- WHAT YOU WILL DO -
Below is a block of entries, which should be copied verbatim apart from the pictures.

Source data

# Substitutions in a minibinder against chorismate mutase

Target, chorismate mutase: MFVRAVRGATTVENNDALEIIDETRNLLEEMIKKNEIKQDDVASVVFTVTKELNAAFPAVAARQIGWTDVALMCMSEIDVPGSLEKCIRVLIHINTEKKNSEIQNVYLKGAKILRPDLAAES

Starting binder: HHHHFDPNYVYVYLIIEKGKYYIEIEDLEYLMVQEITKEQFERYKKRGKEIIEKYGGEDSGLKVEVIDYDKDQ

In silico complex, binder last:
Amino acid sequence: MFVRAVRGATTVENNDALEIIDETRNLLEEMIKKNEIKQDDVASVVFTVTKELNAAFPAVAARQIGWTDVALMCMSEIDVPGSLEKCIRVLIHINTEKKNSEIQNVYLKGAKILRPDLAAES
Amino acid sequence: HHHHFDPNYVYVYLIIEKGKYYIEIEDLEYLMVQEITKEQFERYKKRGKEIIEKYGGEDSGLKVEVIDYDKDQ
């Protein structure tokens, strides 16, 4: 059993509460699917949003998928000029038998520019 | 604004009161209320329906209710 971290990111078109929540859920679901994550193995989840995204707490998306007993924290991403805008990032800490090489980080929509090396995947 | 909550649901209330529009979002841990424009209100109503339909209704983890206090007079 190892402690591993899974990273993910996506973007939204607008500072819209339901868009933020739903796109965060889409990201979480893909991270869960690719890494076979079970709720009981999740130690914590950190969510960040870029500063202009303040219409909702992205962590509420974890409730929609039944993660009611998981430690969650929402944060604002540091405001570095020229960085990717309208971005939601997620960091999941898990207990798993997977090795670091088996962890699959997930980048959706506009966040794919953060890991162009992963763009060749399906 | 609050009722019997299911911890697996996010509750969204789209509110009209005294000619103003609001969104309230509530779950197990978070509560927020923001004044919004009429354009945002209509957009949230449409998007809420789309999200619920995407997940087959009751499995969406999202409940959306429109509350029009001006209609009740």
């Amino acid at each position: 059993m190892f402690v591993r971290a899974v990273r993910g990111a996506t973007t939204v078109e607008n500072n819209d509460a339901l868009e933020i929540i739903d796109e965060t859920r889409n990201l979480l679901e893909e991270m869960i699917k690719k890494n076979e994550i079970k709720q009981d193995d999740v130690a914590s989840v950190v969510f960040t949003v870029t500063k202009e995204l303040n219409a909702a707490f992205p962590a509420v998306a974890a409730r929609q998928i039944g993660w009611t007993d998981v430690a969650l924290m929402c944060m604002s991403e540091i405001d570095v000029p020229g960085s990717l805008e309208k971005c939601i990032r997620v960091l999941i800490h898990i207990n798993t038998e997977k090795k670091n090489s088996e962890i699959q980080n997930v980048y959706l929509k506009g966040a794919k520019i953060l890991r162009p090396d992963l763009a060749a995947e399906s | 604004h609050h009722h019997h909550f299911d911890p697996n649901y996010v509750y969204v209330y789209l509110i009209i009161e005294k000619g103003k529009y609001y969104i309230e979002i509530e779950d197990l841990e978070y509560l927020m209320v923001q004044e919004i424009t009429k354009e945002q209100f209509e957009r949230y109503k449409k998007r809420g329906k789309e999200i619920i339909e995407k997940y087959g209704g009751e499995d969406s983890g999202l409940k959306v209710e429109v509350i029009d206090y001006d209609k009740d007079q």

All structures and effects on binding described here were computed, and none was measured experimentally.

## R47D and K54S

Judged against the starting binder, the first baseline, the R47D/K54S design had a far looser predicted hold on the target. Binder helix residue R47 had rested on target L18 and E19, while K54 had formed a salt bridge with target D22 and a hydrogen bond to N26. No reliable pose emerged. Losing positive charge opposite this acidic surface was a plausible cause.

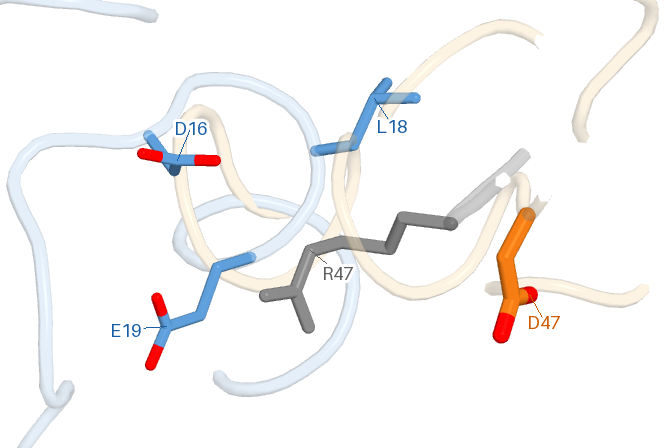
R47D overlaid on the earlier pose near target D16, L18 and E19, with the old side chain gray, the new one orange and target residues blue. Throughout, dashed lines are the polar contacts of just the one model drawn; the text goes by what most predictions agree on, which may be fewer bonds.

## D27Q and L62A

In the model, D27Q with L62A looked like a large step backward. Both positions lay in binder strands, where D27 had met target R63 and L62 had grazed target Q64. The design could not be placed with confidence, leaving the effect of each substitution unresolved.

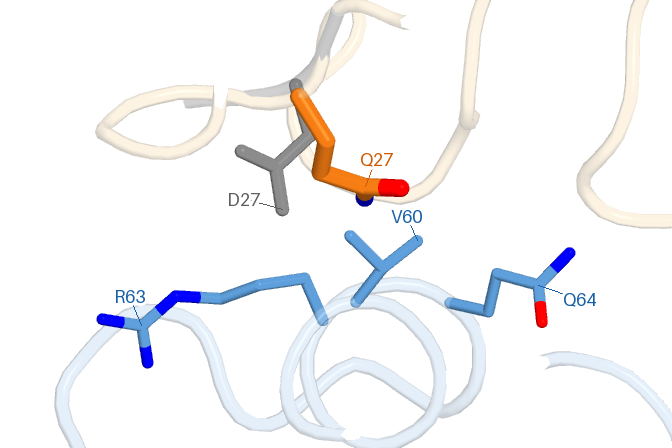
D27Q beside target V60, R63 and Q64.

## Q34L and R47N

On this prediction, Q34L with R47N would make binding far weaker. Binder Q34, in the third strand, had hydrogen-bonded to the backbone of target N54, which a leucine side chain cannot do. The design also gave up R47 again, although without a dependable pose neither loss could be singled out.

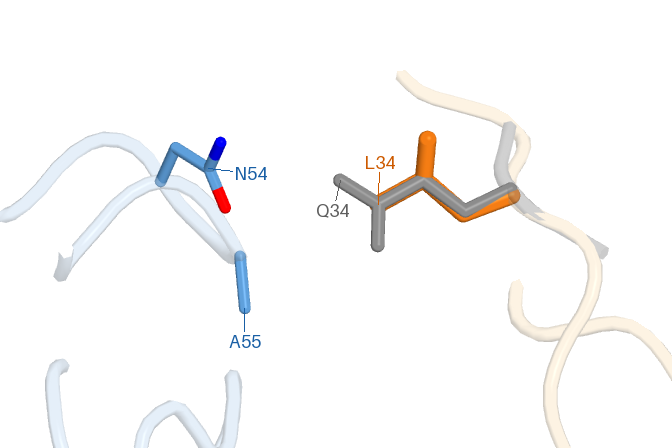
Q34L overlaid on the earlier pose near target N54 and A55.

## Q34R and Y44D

- SOLUTION TO THE PROBLEM -
# Substitutions in a minibinder against chorismate mutase

Target, chorismate mutase: MFVRAVRGATTVENNDALEIIDETRNLLEEMIKKNEIKQDDVASVVFTVTKELNAAFPAVAARQIGWTDVALMCMSEIDVPGSLEKCIRVLIHINTEKKNSEIQNVYLKGAKILRPDLAAES

Starting binder: HHHHFDPNYVYVYLIIEKGKYYIEIEDLEYLMVQEITKEQFERYKKRGKEIIEKYGGEDSGLKVEVIDYDKDQ

In silico complex, binder last:
Amino acid sequence: MFVRAVRGATTVENNDALEIIDETRNLLEEMIKKNEIKQDDVASVVFTVTKELNAAFPAVAARQIGWTDVALMCMSEIDVPGSLEKCIRVLIHINTEKKNSEIQNVYLKGAKILRPDLAAES
Amino acid sequence: HHHHFDPNYVYVYLIIEKGKYYIEIEDLEYLMVQEITKEQFERYKKRGKEIIEKYGGEDSGLKVEVIDYDKDQ
């Protein structure tokens, strides 16, 4: 059993509460699917949003998928000029038998520019 | 604004009161209320329906209710 971290990111078109929540859920679901994550193995989840995204707490998306007993924290991403805008990032800490090489980080929509090396995947 | 909550649901209330529009979002841990424009209100109503339909209704983890206090007079 190892402690591993899974990273993910996506973007939204607008500072819209339901868009933020739903796109965060889409990201979480893909991270869960690719890494076979079970709720009981999740130690914590950190969510960040870029500063202009303040219409909702992205962590509420974890409730929609039944993660009611998981430690969650929402944060604002540091405001570095020229960085990717309208971005939601997620960091999941898990207990798993997977090795670091088996962890699959997930980048959706506009966040794919953060890991162009992963763009060749399906 | 609050009722019997299911911890697996996010509750969204789209509110009209005294000619103003609001969104309230509530779950197990978070509560927020923001004044919004009429354009945002209509957009949230449409998007809420789309999200619920995407997940087959009751499995969406999202409940959306429109509350029009001006209609009740």
């Amino acid at each position: 059993m190892f402690v591993r971290a899974v990273r993910g990111a996506t973007t939204v078109e607008n500072n819209d509460a339901l868009e933020i929540i739903d796109e965060t859920r889409n990201l979480l679901e893909e991270m869960i699917k690719k890494n076979e994550i079970k709720q009981d193995d999740v130690a914590s989840v950190v969510f960040t949003v870029t500063k202009e995204l303040n219409a909702a707490f992205p962590a509420v998306a974890a409730r929609q998928i039944g993660w009611t007993d998981v430690a969650l924290m929402c944060m604002s991403e540091i405001d570095v000029p020229g960085s990717l805008e309208k971005c939601i990032r997620v960091l999941i800490h898990i207990n798993t038998e997977k090795k670091n090489s088996e962890i699959q980080n997930v980048y959706l929509k506009g966040a794919k520019i953060l890991r162009p090396d992963l763009a060749a995947e399906s | 604004h609050h009722h019997h909550f299911d911890p697996n649901y996010v509750y969204v209330y789209l509110i009209i009161e005294k000619g103003k529009y609001y969104i309230e979002i509530e779950d197990l841990e978070y509560l927020m209320v923001q004044e919004i424009t009429k354009e945002q209100f209509e957009r949230y109503k449409k998007r809420g329906k789309e999200i619920i339909e995407k997940y087959g209704g009751e499995d969406s983890g999202l409940k959306v209710e429109v509350i029009d206090y001006d209609k009740d007079q």

All structures and effects on binding described here were computed, and none was measured experimentally.

## R47D and K54S

Judged against the starting binder, the first baseline, the R47D/K54S design had a far looser predicted hold on the target. Binder helix residue R47 had rested on target L18 and E19, while K54 had formed a salt bridge with target D22 and a hydrogen bond to N26. No reliable pose emerged. Losing positive charge opposite this acidic surface was a plausible cause.

R47D overlaid on the earlier pose near target D16, L18 and E19, with the old side chain gray, the new one orange and target residues blue. Throughout, dashed lines are the polar contacts of just the one model drawn; the text goes by what most predictions agree on, which may be fewer bonds.

## D27Q and L62A

In the model, D27Q with L62A looked like a large step backward. Both positions lay in binder strands, where D27 had met target R63 and L62 had grazed target Q64. The design could not be placed with confidence, leaving the effect of each substitution unresolved.

D27Q beside target V60, R63 and Q64.

## Q34L and R47N

On this prediction, Q34L with R47N would make binding far weaker. Binder Q34, in the third strand, had hydrogen-bonded to the backbone of target N54, which a leucine side chain cannot do. The design also gave up R47 again, although without a dependable pose neither loss could be singled out.

Q34L overlaid on the earlier pose near target N54 and A55.

## Q34R and Y44D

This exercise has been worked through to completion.